The Ottawa Hospital Research Institute, University of Ottawa, 501 Smyth Road, Ottawa, ON K1H 8L6, Canada.
Flinders Medical Centre and Flinders University, Flinders Drive, Bedford Park, Adelaide, SA 5042, Australia.
Br J Cancer. 2014 Feb 4;110(3):648-55. doi: 10.1038/bjc.2013.753. Epub 2013 Dec 12.
Anti-EGFR antibody, cetuximab, improves overall survival (OS) in K-ras wild-type chemotherapy-refractory colorectal cancer. Epidermal growth factor receptor ligand epiregulin (EREG) gene expression may further predict cetuximab benefit.

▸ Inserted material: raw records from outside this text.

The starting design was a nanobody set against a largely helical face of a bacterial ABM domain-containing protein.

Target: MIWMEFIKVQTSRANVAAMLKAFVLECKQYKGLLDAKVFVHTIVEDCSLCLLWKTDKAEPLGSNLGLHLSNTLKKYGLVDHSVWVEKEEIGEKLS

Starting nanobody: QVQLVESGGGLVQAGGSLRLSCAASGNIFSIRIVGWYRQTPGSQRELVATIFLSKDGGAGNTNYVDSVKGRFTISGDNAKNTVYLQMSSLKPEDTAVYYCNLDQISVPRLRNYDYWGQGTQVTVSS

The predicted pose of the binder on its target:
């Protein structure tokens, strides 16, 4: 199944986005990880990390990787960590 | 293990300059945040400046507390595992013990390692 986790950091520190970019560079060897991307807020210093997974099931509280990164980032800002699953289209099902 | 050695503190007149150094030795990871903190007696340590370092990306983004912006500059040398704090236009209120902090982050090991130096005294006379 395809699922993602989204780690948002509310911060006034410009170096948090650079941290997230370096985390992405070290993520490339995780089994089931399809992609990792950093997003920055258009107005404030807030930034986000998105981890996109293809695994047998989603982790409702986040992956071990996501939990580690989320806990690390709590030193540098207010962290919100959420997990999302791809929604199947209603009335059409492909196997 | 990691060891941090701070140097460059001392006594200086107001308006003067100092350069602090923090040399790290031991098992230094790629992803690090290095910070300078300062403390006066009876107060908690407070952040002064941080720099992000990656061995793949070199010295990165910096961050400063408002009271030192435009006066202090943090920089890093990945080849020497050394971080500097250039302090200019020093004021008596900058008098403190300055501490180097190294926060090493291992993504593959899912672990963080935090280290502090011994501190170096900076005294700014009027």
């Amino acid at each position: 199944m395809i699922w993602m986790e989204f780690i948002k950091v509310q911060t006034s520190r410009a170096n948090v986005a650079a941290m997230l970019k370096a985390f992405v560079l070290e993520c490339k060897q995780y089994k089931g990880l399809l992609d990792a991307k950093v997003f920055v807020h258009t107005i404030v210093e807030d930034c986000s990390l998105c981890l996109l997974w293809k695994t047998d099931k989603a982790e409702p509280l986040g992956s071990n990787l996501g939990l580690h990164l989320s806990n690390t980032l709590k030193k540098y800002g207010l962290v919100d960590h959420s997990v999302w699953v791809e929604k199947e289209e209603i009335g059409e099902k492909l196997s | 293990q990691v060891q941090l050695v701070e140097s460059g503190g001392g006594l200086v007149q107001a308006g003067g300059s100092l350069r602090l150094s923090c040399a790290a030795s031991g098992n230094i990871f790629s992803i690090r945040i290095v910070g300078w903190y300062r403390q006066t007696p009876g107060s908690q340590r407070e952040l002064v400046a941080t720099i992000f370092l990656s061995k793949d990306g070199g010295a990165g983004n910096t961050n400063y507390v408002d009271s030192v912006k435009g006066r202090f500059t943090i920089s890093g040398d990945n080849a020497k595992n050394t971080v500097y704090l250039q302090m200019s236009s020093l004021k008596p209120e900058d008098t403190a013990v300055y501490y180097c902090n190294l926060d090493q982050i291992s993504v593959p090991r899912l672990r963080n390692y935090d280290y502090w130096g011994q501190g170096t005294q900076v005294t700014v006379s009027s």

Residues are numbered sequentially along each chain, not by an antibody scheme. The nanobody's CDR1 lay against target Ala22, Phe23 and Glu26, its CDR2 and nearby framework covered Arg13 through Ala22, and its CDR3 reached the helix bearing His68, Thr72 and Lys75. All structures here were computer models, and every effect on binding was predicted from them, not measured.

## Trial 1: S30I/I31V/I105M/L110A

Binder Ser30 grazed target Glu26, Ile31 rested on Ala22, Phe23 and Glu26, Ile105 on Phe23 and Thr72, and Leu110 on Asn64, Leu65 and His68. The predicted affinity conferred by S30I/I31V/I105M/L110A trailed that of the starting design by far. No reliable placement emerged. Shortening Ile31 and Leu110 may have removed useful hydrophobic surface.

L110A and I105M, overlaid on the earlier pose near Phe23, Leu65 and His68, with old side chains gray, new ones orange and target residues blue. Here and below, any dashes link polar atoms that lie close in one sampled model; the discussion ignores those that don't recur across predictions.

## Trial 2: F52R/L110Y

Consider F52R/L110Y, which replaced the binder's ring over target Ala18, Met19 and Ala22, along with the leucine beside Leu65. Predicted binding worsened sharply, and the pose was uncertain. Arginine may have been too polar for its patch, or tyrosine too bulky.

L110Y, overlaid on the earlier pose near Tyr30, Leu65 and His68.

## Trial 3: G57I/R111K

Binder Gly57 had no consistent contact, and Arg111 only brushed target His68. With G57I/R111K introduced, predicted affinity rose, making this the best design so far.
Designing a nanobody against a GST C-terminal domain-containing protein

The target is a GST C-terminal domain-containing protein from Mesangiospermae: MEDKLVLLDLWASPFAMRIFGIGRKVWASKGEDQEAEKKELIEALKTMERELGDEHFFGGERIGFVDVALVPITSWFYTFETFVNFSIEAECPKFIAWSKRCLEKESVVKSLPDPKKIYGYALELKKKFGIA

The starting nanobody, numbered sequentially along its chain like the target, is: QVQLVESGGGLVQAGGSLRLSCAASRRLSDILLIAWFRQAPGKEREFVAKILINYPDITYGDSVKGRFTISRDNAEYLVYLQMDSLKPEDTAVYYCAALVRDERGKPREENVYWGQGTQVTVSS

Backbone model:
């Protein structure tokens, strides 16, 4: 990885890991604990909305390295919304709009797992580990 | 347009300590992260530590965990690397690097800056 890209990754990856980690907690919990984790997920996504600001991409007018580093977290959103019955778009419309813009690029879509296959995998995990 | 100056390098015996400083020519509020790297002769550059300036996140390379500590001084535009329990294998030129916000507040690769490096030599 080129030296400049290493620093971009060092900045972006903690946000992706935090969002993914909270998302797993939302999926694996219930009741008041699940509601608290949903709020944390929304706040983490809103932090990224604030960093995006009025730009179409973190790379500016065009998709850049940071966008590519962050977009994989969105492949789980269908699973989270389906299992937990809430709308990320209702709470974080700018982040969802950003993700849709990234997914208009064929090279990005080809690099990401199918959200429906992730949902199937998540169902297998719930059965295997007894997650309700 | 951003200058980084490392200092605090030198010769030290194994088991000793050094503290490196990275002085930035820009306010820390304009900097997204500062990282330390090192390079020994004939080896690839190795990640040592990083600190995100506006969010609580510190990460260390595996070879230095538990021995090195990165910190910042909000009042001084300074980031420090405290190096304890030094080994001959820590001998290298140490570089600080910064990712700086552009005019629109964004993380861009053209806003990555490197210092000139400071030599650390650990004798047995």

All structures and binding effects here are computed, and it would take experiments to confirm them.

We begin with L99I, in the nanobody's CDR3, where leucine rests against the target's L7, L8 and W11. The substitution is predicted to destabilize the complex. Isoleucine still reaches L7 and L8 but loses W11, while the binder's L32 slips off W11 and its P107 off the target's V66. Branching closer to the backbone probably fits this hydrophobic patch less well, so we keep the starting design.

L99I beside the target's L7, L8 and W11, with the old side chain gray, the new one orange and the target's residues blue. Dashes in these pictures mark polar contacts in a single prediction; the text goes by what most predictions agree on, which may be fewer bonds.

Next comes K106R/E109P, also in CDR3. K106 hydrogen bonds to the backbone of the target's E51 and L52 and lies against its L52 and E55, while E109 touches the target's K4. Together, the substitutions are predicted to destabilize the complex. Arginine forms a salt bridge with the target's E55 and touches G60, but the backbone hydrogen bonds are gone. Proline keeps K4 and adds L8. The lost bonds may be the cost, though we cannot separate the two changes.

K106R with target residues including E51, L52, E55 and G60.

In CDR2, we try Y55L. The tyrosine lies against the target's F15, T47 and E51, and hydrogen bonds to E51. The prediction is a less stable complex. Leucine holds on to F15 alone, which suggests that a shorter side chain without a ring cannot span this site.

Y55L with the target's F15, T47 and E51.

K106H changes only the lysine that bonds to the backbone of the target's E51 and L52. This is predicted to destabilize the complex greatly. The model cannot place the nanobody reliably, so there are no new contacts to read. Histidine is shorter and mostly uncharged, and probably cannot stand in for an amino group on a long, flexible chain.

Tumour samples from a phase III clinical trial of cetuximab plus best supportive care (BSC) vs BSC alone (CO.17) were analysed for EREG mRNA gene expression. Predictive effects of high vs low EREG on OS and progression-free survival (PFS) were examined for treatment-biomarker interaction.
Both EREG and K-ras status were ascertained in 385 (193 cetuximab, 192 BSC) tumour samples. Within the high EREG and K-ras wild-type status ('co-biomarker')-positive group (n=139, 36%), median PFS was 5.4 vs 1.9 months (hazard ratio (HR) 0.31; P<0.0001), and median OS was 9.8 vs 5.1 months (HR 0.43; P<0.001) for cetuximab vs BSC, respectively. In the rest (n=246, 64%), PFS (HR 0.82; P=0.12) and OS (HR 0.90; P=0.45) were not significantly different. Test for treatment interaction showed a larger cetuximab effect on OS (HR 0.52; P=0.007) and PFS (HR 0.49; P=0.001) in the co-biomarker-positive group.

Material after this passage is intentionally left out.